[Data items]
+ + +

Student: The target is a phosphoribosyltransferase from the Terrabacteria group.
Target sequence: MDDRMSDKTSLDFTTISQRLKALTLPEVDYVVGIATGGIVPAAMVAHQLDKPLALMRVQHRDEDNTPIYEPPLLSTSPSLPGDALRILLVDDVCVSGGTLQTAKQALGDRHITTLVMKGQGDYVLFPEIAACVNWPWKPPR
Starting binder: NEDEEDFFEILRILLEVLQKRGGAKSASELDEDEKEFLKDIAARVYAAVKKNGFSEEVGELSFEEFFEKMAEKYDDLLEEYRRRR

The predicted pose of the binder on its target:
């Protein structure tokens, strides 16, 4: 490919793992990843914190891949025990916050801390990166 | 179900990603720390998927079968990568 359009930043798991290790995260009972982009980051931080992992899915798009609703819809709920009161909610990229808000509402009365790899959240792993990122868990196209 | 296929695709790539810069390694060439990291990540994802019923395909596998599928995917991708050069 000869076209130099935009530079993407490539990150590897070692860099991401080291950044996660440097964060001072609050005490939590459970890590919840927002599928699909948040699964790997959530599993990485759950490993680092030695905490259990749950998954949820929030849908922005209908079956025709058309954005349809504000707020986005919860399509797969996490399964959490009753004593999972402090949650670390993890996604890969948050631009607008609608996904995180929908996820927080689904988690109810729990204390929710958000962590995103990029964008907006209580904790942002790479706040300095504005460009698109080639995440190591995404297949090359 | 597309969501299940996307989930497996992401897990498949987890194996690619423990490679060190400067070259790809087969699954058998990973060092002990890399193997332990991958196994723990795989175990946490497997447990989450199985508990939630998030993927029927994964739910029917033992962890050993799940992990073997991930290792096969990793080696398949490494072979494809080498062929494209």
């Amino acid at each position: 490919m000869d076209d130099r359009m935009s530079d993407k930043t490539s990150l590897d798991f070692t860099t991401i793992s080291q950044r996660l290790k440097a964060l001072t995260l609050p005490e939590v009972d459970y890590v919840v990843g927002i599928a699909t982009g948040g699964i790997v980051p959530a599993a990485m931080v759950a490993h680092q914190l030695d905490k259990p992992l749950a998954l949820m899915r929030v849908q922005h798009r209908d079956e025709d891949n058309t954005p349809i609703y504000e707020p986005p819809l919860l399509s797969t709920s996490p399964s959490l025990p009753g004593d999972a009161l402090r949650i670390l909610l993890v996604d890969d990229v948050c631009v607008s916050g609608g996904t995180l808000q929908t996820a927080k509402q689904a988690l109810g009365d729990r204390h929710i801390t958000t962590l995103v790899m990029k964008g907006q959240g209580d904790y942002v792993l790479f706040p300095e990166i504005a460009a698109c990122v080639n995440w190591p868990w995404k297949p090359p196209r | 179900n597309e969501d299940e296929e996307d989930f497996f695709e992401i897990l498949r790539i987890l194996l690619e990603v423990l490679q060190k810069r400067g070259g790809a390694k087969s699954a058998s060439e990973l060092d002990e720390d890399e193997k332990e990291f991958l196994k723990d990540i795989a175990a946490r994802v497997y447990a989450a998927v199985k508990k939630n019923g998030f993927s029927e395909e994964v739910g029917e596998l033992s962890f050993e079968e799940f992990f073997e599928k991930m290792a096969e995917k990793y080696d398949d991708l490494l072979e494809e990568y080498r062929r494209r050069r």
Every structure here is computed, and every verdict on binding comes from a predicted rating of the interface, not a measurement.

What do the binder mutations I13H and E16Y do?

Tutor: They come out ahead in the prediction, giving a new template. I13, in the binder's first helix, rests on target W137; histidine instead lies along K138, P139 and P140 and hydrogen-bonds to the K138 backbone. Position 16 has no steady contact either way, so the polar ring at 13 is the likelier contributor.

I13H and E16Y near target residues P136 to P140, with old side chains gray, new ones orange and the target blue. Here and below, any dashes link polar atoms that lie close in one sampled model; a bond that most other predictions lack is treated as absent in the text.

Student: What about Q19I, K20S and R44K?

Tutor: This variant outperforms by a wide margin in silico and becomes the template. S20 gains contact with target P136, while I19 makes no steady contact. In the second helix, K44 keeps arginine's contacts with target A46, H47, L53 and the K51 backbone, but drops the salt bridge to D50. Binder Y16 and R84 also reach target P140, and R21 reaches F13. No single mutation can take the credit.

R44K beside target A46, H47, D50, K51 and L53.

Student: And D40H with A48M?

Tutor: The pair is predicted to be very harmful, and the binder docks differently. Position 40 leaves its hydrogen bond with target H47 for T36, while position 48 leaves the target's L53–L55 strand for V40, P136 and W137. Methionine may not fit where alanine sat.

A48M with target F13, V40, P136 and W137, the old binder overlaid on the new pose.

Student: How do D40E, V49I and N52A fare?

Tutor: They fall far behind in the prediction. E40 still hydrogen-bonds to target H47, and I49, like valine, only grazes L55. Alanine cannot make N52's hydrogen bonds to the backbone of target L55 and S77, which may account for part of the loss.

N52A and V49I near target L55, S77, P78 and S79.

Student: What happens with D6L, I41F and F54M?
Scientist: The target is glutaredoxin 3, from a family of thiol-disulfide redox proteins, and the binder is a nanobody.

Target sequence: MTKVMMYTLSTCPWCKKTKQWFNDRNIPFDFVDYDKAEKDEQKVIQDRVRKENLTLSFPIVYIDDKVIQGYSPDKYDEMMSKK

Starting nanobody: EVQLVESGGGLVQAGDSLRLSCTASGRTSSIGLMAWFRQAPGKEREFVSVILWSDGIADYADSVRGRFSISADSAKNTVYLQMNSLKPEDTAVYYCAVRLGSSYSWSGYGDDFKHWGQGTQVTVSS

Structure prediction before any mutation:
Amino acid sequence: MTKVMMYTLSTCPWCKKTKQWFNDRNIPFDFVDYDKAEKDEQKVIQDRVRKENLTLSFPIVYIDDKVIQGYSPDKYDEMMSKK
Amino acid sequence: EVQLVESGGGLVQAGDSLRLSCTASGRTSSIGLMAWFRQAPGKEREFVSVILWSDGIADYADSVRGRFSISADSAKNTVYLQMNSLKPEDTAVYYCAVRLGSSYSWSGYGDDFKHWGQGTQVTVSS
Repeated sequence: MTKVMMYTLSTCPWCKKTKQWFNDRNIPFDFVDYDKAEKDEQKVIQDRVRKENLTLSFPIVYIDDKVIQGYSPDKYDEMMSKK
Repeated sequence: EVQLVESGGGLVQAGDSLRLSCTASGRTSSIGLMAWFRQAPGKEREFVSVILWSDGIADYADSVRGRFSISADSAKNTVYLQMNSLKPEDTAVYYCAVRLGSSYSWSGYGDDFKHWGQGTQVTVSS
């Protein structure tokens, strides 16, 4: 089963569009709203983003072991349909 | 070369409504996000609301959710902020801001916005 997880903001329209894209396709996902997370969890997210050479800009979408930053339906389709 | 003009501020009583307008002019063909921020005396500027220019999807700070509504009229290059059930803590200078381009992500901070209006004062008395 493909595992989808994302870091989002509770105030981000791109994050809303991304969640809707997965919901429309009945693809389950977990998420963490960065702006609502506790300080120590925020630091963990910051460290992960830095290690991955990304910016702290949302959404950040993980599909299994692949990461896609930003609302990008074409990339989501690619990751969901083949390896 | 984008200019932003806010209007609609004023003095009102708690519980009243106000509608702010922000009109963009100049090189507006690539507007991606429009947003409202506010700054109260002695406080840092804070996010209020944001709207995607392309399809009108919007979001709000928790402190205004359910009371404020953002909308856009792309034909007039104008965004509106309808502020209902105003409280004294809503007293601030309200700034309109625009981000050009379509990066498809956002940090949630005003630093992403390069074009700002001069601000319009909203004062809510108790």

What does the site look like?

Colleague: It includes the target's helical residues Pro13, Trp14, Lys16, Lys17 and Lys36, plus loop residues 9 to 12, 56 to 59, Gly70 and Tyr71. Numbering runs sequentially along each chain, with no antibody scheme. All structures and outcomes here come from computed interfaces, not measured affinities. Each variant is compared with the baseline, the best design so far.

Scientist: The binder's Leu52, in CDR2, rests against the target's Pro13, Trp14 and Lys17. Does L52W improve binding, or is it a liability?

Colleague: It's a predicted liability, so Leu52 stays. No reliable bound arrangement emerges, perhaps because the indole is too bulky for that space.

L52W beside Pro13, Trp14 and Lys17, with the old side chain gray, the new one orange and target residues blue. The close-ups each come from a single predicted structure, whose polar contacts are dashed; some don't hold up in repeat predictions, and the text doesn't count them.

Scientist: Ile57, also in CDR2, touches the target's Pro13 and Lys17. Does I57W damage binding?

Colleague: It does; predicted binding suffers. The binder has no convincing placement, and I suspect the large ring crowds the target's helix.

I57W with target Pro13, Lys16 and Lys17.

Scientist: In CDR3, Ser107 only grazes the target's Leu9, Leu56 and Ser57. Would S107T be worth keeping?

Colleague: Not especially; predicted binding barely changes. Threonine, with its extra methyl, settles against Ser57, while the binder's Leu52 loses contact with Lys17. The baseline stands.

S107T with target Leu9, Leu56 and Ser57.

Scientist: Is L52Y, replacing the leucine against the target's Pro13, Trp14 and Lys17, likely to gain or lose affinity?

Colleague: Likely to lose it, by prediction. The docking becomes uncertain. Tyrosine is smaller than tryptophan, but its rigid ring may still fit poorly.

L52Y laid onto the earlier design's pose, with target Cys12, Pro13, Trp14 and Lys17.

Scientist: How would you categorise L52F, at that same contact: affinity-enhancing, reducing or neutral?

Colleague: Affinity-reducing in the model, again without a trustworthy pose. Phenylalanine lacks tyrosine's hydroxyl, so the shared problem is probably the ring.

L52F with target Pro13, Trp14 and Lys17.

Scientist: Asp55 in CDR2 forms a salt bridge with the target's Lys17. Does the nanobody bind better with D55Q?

+ + +

Task to carry out
Start at the first line of the data above. Stop after the line containing "The predicted pose", reproducing each line exactly and adding nothing.

Response box
Student: The target is a phosphoribosyltransferase from the Terrabacteria group.
Target sequence: MDDRMSDKTSLDFTTISQRLKALTLPEVDYVVGIATGGIVPAAMVAHQLDKPLALMRVQHRDEDNTPIYEPPLLSTSPSLPGDALRILLVDDVCVSGGTLQTAKQALGDRHITTLVMKGQGDYVLFPEIAACVNWPWKPPR
Starting binder: NEDEEDFFEILRILLEVLQKRGGAKSASELDEDEKEFLKDIAARVYAAVKKNGFSEEVGELSFEEFFEKMAEKYDDLLEEYRRRR

The predicted pose of the binder on its target:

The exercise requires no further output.